Source data
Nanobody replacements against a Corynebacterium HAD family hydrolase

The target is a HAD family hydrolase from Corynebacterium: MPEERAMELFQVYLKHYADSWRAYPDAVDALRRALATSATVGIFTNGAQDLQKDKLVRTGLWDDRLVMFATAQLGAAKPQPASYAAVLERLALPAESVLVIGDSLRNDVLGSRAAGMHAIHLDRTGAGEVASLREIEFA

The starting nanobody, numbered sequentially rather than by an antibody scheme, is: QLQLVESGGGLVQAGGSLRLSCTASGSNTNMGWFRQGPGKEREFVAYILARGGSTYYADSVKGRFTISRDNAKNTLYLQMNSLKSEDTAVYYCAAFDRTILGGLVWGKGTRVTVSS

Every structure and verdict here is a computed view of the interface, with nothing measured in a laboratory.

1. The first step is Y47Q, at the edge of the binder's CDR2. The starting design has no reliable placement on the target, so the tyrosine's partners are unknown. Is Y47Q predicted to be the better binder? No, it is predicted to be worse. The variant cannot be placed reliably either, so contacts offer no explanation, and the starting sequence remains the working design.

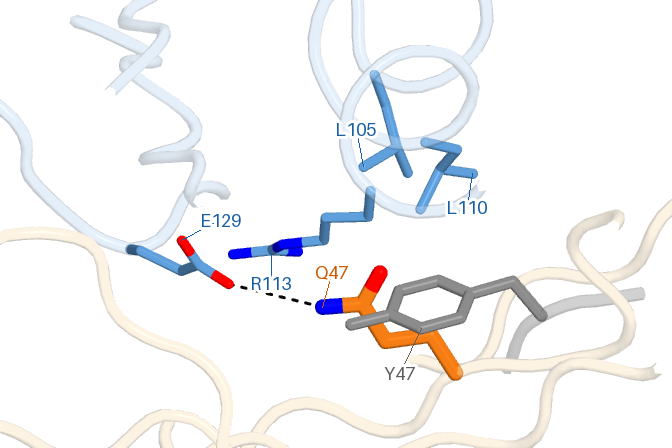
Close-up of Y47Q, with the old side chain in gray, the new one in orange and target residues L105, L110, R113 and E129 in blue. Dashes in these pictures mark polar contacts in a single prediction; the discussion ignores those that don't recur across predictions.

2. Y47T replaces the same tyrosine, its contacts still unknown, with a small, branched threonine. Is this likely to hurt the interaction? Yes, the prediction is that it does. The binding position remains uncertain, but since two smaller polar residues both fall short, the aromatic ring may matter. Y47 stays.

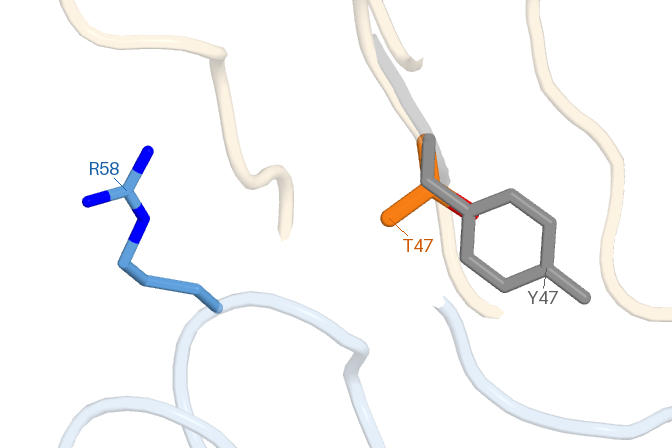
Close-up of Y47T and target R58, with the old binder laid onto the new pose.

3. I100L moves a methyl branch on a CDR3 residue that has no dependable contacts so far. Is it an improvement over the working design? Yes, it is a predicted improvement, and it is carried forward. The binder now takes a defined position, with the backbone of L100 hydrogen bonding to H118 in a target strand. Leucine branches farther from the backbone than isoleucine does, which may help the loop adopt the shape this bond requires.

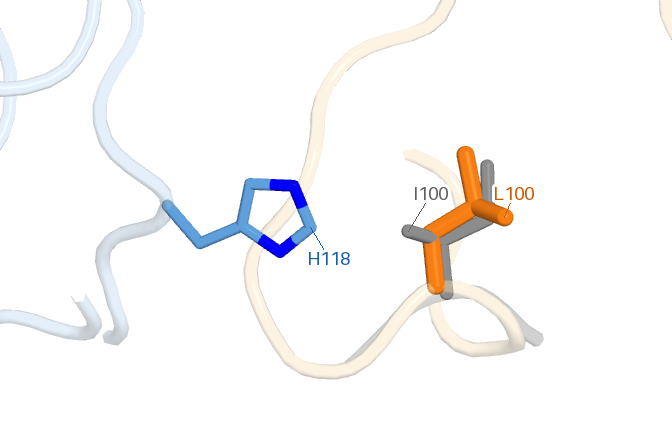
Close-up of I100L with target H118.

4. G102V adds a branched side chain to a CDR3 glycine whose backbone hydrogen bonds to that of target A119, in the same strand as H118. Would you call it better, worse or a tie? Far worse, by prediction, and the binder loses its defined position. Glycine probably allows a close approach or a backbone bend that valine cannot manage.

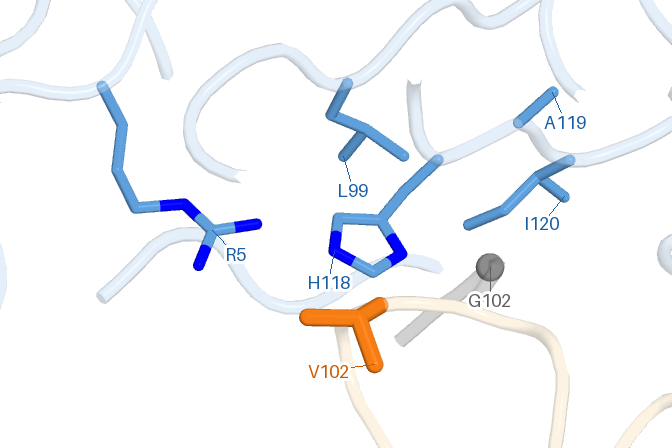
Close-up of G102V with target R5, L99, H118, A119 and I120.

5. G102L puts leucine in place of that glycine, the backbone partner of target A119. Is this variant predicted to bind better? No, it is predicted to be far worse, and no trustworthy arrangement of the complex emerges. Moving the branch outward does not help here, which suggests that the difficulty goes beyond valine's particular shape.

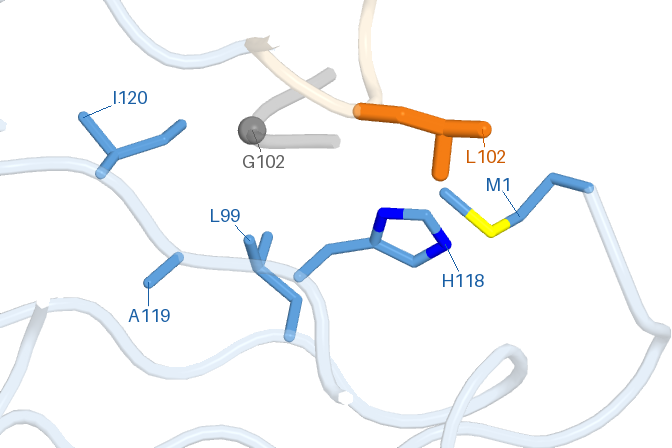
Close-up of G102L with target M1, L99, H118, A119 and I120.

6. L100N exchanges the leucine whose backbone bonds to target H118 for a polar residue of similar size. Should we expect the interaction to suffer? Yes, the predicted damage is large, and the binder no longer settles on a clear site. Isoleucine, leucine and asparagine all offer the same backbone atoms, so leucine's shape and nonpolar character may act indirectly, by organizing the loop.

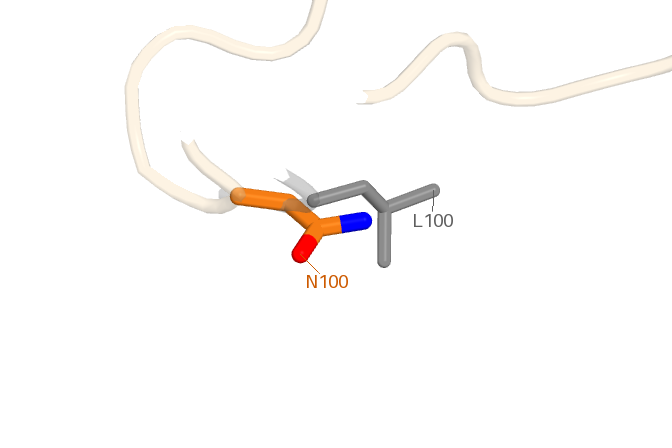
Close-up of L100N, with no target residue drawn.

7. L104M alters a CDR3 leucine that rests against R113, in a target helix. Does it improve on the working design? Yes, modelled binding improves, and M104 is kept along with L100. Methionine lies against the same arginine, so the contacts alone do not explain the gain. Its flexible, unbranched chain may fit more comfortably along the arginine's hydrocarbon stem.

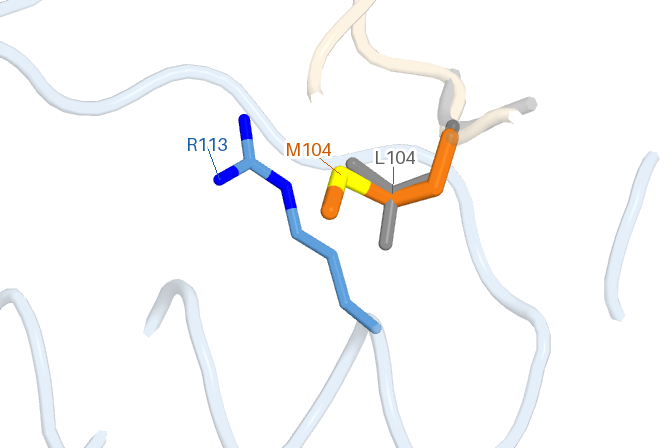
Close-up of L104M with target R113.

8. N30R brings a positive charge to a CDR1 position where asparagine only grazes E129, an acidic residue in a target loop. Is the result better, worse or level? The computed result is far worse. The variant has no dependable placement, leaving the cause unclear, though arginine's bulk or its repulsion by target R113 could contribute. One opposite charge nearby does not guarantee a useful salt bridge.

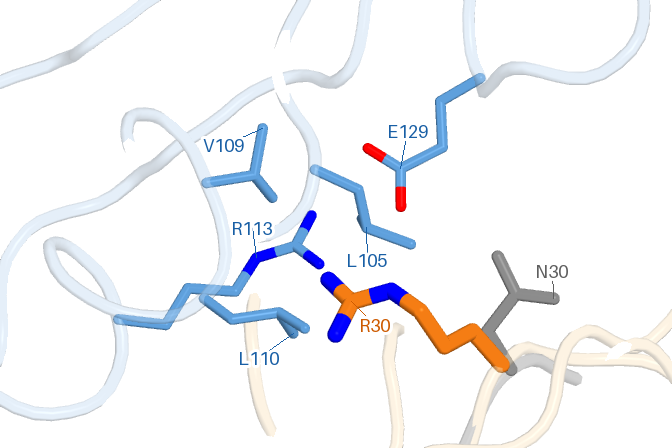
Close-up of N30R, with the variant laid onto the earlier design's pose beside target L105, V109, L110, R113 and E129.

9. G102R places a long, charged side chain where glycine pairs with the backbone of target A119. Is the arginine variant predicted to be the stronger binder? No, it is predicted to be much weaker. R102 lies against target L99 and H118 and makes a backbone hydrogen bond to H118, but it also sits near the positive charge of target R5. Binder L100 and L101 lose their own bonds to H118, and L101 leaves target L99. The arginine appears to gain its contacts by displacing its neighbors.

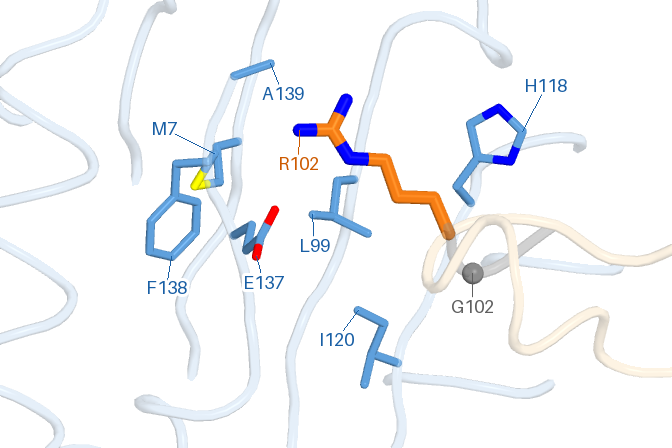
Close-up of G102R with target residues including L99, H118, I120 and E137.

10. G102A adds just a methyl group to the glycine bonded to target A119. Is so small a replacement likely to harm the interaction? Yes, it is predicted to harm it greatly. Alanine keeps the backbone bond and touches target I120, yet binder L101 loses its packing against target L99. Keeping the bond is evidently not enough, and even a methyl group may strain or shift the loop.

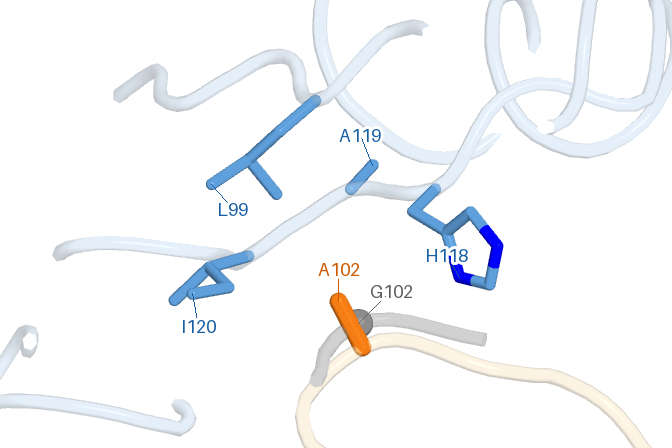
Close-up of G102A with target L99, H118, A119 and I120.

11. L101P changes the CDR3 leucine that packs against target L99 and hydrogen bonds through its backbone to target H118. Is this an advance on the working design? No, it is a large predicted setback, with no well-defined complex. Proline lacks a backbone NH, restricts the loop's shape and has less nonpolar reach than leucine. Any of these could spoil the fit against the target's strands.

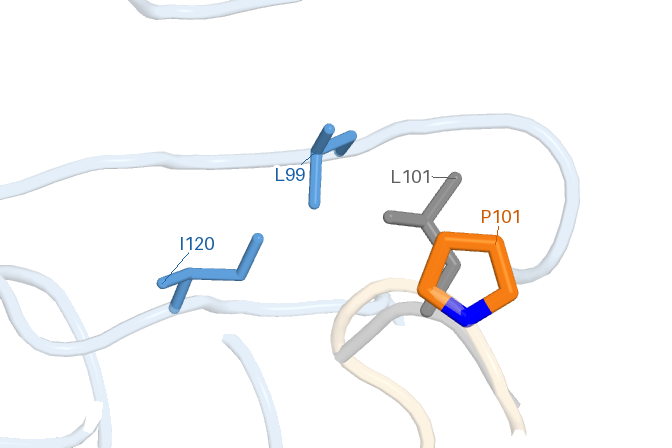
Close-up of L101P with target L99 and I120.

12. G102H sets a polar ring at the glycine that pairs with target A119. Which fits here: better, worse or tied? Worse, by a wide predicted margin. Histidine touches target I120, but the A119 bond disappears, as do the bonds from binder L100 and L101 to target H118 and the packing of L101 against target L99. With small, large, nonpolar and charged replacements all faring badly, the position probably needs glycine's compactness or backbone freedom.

PROBLEM DESCRIPTION – Using the entries above, copy out all lines that contain the string "laid".

TASK SOLUTION –
Close-up of Y47T and target R58, with the old binder laid onto the new pose.
Close-up of N30R, with the variant laid onto the earlier design's pose beside target L105, V109, L110, R113 and E129.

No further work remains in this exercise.